What were the experiences of Indian women while the men were away?

The bits and pieces of evidence that we have suggest it was really tough for women. The daily lives of a lot of peasant-farming women suddenly got much harder. They had to work in the fields and look after the children, as they always had done, but now had no help at home from the menfolk.

The fact that women weren’t getting letters or information about what was happening to their husbands or sons also seems to have led to them resisting when other male relatives tried to sign up. There may have been pride in military service but, compared with Europe, there was much less of a support system for women. They were often just left to wait and wonder what was going on.

The big turning points for India came in 1942. What were the major events?

Pearl Harbor was a big moment, but for the Raj, the Japanese assault on Burma was hugely important. India experienced the fallout over a number of months, with refugees arriving in the country from the affected regions. There was the threat of the Japanese navy in the Indian Ocean and, for a time, leaders thought that the Japanese were going to arrive in India.

I don’t think that anybody within military command ever thought that India would fully fall to the Japanese, but there was concern that some of the eastern ports and regions abutting Burma might. It was a great moment of uncertainty, because this stable imperial system that colonial subjects had been used to was suddenly up for grabs.

Everything was in turmoil. The British system might not have been liked, but it was very familiar, and people became very uncertain. They were holding on to currency and withdrawing money from banks – signs of deep anxiety. People felt that the political state they lived in might implode.

Many Indians had connections in south-east Asia, people who had seen the Japanese invading, so rumours spread despite British propaganda to counter fears.

People were worrying about basic needs and provisions, and losing faith in the state. They often sought protection through their own means: they tended to flee inland and stay with family members.

In your book, you write that migration spurred by the war “held up a mirror to the fabrications of the Raj”. How?

There had always been people from other nations in India but, in the 1940s, things got much more mixed up.

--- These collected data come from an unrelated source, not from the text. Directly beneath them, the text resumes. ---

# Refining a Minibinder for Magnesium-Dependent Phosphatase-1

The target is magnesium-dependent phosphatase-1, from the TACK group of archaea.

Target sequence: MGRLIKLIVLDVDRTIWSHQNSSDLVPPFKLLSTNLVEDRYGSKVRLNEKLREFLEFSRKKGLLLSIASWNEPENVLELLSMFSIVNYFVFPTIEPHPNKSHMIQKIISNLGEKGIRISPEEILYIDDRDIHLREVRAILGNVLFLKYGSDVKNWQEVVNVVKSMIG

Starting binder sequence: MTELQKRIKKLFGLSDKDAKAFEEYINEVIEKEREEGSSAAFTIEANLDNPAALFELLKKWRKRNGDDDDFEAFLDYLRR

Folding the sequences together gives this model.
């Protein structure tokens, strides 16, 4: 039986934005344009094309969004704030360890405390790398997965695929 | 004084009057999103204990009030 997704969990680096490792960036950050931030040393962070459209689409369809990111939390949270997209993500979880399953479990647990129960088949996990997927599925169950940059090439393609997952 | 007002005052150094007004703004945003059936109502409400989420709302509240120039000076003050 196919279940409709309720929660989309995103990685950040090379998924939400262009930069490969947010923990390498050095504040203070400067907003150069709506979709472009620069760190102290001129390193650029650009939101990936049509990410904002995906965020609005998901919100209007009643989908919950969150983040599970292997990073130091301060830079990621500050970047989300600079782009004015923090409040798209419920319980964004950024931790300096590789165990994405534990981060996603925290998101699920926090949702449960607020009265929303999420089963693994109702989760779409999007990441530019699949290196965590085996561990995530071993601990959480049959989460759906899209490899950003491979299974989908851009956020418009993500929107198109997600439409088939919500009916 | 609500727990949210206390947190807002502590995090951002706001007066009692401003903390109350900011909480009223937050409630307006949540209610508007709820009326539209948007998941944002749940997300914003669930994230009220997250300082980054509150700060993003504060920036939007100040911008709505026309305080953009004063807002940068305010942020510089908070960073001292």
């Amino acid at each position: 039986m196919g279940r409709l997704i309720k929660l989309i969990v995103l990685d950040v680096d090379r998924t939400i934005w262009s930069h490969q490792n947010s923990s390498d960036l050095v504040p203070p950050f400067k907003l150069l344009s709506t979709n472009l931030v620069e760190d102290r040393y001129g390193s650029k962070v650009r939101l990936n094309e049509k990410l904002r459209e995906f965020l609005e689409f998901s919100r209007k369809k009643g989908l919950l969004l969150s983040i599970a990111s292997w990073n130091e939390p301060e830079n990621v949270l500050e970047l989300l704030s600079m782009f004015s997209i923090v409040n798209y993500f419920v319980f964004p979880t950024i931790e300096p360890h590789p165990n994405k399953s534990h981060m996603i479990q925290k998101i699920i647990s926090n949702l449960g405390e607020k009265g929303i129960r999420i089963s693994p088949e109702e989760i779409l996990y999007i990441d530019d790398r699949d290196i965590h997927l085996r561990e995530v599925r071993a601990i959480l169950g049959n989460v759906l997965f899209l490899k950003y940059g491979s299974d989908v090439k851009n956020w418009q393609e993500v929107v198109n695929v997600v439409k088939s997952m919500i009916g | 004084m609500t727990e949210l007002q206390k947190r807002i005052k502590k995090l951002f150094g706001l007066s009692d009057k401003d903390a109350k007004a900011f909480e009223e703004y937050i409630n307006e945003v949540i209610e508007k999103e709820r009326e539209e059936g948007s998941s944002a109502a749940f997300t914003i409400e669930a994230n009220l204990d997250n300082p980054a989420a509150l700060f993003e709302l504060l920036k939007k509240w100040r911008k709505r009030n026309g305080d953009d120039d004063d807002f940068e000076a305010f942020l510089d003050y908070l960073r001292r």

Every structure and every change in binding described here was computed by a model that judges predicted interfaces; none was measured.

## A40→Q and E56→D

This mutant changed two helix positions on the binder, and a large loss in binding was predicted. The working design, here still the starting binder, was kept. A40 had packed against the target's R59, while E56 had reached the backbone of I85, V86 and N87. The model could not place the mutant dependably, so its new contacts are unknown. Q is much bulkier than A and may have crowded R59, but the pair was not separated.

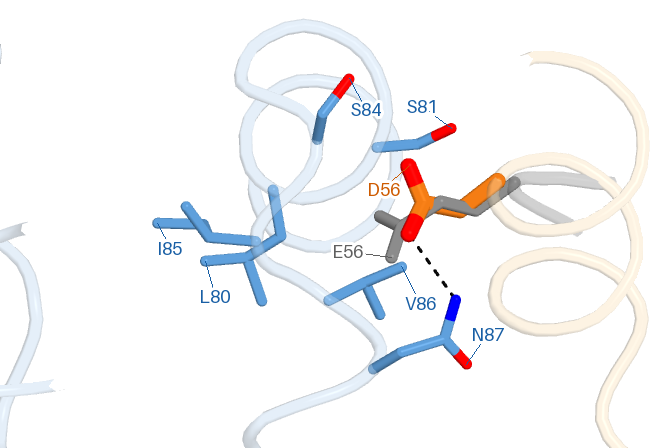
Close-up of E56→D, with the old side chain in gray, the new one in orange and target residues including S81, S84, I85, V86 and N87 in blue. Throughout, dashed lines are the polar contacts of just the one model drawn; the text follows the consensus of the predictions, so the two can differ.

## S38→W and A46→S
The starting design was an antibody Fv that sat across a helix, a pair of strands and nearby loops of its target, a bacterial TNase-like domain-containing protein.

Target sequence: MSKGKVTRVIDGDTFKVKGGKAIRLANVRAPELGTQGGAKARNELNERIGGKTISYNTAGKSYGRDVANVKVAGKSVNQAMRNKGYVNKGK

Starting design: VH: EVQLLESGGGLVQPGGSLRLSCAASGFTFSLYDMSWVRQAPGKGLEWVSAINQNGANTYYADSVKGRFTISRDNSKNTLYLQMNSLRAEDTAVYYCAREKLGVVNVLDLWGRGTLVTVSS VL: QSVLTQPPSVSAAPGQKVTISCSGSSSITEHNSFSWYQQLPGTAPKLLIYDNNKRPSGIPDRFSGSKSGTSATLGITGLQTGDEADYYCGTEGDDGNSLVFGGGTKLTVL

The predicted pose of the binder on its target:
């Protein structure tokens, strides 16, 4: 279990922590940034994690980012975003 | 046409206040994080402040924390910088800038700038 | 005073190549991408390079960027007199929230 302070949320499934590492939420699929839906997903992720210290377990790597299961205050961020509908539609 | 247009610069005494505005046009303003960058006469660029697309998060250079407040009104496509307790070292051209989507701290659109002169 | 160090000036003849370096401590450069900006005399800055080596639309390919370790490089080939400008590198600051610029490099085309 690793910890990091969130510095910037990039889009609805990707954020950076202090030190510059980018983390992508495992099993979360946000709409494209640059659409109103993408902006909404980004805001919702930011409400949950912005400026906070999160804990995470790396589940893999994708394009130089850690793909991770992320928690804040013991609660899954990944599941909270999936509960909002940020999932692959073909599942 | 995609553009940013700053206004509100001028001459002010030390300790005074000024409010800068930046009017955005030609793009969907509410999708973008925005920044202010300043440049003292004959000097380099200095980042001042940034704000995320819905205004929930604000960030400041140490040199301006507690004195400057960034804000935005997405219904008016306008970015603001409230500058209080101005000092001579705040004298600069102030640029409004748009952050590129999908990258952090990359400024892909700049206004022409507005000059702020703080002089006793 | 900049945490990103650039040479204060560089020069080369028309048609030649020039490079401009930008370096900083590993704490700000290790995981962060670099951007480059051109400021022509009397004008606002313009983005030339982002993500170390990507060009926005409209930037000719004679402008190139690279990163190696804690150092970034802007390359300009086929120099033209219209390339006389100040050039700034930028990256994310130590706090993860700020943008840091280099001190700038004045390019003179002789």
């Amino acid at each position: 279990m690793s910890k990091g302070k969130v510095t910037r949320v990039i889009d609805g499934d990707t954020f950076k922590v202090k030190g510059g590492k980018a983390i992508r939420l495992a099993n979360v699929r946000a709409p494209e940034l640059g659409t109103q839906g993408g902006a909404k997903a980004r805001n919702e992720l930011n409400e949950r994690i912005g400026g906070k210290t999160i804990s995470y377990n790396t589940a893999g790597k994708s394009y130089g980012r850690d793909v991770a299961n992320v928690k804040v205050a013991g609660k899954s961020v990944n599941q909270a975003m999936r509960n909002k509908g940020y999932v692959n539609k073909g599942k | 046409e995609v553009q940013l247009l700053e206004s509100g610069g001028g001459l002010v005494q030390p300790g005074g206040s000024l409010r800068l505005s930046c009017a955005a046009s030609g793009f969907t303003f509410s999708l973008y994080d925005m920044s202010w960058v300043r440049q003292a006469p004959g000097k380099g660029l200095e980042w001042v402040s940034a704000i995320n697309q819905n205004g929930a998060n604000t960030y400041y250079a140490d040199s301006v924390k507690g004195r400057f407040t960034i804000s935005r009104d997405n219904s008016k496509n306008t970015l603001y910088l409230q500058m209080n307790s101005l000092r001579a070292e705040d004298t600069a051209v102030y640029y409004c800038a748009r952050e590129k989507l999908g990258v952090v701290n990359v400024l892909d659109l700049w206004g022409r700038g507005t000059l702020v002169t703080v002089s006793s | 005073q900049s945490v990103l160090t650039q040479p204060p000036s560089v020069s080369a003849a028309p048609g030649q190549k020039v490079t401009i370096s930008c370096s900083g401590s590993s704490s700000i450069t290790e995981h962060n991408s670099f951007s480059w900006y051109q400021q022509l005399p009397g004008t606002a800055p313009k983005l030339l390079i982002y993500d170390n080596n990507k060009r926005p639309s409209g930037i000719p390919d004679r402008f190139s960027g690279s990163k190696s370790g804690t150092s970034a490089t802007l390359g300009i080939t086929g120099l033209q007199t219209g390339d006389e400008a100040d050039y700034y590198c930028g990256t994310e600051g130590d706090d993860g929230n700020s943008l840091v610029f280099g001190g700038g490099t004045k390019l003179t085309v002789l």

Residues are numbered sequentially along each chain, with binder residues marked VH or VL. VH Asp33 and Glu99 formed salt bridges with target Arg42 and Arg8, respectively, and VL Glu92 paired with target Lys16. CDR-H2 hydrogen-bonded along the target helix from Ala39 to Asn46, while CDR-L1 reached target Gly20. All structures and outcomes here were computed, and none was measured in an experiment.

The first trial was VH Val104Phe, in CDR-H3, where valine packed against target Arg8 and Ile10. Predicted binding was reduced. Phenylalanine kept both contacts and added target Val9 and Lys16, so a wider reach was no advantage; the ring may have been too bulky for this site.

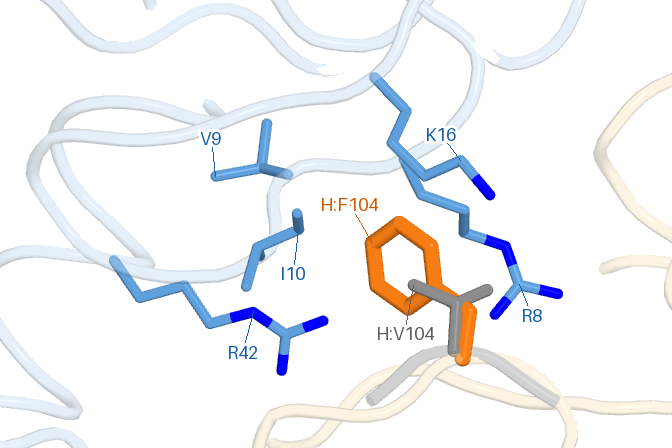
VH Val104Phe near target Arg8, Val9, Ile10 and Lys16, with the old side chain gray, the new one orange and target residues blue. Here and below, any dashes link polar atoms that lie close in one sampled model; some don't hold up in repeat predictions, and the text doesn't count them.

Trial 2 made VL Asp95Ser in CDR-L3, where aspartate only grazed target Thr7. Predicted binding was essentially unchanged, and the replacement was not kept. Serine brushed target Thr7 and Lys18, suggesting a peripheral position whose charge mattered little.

People were coming from all over Europe and fleeing from Japanese forces in south-east Asia, so the state was no longer in control, nor sure of who was there and who wasn’t.

The idea of an elite white British colonial class who could stand above and apart from society was challenged, because poor white people were quite visible and people lived alongside each other. So the way the Raj projected its image, through ceremony, grandeur, beauty and separation, couldn’t quite be maintained any more. The idea of Europe as a better, more sophisticated place quickly broke down because the world had just seen this terrible war.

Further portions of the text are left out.